----- Entries supplied

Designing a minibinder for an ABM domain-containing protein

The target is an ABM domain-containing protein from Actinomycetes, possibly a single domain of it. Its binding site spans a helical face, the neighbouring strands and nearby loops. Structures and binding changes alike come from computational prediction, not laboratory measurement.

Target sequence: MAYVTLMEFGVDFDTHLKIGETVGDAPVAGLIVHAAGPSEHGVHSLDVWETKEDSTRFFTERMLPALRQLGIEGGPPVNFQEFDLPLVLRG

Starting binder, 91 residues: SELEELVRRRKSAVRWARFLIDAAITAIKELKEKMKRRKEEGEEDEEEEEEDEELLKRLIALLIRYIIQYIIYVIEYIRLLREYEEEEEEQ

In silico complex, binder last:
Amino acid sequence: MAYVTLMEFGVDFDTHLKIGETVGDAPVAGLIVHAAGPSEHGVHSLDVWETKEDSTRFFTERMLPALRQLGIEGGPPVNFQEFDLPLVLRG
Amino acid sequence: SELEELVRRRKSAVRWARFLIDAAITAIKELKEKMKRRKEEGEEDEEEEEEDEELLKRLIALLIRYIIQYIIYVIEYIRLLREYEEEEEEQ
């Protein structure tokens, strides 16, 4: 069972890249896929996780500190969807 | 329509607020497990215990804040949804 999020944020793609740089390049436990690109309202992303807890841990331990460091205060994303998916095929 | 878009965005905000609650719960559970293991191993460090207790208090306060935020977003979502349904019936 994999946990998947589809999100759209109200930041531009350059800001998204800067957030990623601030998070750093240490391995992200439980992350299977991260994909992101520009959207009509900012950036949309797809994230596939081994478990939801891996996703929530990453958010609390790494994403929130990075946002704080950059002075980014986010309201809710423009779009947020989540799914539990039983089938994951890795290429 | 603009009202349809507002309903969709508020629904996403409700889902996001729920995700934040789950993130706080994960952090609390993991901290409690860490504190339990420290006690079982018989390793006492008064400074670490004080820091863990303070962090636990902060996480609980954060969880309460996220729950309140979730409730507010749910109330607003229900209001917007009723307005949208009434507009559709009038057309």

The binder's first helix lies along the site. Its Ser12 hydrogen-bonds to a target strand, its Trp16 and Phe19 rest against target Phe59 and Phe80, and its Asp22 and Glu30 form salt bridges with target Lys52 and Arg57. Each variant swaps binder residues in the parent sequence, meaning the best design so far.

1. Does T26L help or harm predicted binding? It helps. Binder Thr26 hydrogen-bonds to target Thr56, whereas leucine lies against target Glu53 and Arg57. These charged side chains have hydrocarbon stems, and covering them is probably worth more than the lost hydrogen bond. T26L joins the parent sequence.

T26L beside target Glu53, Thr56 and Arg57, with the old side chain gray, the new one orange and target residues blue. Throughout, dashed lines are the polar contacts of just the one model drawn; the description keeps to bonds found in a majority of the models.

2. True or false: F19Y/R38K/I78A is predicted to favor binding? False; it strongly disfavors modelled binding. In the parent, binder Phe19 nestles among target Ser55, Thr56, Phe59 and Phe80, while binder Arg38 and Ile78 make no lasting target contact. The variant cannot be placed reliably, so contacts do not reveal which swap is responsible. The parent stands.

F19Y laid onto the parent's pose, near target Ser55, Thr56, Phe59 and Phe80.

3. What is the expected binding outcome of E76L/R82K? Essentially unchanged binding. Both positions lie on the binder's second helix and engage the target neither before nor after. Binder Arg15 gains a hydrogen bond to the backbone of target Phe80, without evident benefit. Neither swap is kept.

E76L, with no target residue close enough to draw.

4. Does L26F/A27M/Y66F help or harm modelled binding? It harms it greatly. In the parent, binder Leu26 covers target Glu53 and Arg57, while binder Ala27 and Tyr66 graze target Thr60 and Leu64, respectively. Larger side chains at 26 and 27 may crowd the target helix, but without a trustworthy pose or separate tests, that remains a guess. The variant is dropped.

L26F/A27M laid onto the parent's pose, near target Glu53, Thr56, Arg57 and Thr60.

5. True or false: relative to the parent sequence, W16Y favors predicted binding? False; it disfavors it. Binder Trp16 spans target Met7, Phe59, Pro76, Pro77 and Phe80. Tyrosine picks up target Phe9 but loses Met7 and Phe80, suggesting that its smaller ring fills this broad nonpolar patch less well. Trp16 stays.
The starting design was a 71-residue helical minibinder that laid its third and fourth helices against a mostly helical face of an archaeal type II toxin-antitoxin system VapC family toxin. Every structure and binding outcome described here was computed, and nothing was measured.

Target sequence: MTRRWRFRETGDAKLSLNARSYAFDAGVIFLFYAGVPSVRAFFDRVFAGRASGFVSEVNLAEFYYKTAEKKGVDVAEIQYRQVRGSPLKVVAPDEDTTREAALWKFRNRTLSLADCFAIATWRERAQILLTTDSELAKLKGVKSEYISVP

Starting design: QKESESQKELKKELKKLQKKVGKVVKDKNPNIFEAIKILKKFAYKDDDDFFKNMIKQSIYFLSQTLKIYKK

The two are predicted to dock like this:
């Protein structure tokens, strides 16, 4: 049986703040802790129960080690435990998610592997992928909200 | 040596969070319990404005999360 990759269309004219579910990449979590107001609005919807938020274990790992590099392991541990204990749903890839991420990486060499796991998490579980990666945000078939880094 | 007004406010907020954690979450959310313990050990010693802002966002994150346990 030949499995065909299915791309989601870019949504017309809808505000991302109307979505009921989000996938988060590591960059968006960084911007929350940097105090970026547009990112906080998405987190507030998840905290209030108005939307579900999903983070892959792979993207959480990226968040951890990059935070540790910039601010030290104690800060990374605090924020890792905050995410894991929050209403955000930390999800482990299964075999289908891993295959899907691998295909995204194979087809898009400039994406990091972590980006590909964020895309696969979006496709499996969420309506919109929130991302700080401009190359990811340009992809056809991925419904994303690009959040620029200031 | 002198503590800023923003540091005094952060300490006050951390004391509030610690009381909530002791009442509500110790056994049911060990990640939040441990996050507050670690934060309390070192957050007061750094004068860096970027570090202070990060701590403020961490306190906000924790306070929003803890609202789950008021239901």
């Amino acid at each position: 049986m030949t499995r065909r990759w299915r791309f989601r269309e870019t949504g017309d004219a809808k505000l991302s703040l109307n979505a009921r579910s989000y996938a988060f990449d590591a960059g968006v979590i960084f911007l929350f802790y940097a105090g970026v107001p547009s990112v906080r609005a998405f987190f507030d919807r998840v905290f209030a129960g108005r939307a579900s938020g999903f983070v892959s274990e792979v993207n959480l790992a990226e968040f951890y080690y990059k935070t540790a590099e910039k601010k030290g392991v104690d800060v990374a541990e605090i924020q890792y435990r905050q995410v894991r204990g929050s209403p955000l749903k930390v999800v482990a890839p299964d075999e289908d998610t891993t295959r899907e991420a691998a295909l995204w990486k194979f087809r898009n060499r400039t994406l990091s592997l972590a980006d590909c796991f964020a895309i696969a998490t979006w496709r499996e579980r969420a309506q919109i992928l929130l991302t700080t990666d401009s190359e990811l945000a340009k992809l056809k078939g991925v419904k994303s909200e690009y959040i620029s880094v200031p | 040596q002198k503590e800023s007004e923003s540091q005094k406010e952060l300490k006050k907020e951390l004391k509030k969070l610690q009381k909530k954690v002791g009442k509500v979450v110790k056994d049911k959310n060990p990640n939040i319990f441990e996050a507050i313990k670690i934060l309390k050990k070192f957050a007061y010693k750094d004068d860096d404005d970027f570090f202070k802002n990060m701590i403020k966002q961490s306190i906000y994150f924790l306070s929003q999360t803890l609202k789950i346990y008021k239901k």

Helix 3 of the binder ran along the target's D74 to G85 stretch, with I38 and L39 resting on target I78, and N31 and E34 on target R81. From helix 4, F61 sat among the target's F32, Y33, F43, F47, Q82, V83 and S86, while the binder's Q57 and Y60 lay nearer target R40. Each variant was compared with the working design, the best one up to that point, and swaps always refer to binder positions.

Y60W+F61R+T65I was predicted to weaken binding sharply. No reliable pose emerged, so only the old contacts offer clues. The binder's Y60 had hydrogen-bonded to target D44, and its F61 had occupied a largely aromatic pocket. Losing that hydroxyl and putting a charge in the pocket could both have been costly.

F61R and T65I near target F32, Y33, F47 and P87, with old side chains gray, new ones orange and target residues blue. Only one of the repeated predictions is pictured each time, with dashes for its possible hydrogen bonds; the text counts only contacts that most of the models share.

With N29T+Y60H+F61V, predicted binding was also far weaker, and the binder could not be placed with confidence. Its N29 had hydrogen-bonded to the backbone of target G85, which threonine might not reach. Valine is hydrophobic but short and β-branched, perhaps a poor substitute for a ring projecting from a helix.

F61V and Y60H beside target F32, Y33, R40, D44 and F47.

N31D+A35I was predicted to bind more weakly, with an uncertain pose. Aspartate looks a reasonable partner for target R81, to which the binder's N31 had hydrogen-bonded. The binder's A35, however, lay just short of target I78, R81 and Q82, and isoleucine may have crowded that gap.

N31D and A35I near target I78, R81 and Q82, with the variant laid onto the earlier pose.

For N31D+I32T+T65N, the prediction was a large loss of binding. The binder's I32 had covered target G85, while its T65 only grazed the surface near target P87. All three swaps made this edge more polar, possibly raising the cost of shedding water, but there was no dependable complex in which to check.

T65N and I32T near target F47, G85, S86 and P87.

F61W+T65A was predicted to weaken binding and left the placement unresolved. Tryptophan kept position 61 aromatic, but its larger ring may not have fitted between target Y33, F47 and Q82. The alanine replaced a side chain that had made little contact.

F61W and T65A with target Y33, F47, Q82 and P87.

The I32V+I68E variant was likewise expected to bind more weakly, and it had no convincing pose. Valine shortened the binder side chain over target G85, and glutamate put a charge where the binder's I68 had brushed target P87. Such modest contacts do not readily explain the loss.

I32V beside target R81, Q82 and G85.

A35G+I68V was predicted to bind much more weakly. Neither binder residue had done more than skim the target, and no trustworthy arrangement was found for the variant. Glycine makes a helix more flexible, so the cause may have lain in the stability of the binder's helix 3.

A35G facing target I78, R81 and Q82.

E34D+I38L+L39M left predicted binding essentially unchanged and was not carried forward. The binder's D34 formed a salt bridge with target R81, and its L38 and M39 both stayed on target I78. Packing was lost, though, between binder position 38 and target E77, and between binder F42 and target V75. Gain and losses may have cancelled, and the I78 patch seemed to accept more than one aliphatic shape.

----------

▶ _Exercise aim_:
Restate exactly, and only, every line from the one that contains "I32V beside target R81, Q82 and G85." through the last line of the records.

▶ _Result of this task_:
I32V beside target R81, Q82 and G85.

A35G+I68V was predicted to bind much more weakly. Neither binder residue had done more than skim the target, and no trustworthy arrangement was found for the variant. Glycine makes a helix more flexible, so the cause may have lain in the stability of the binder's helix 3.

A35G facing target I78, R81 and Q82.

E34D+I38L+L39M left predicted binding essentially unchanged and was not carried forward. The binder's D34 formed a salt bridge with target R81, and its L38 and M39 both stayed on target I78. Packing was lost, though, between binder position 38 and target E77, and between binder F42 and target V75. Gain and losses may have cancelled, and the I78 patch seemed to accept more than one aliphatic shape.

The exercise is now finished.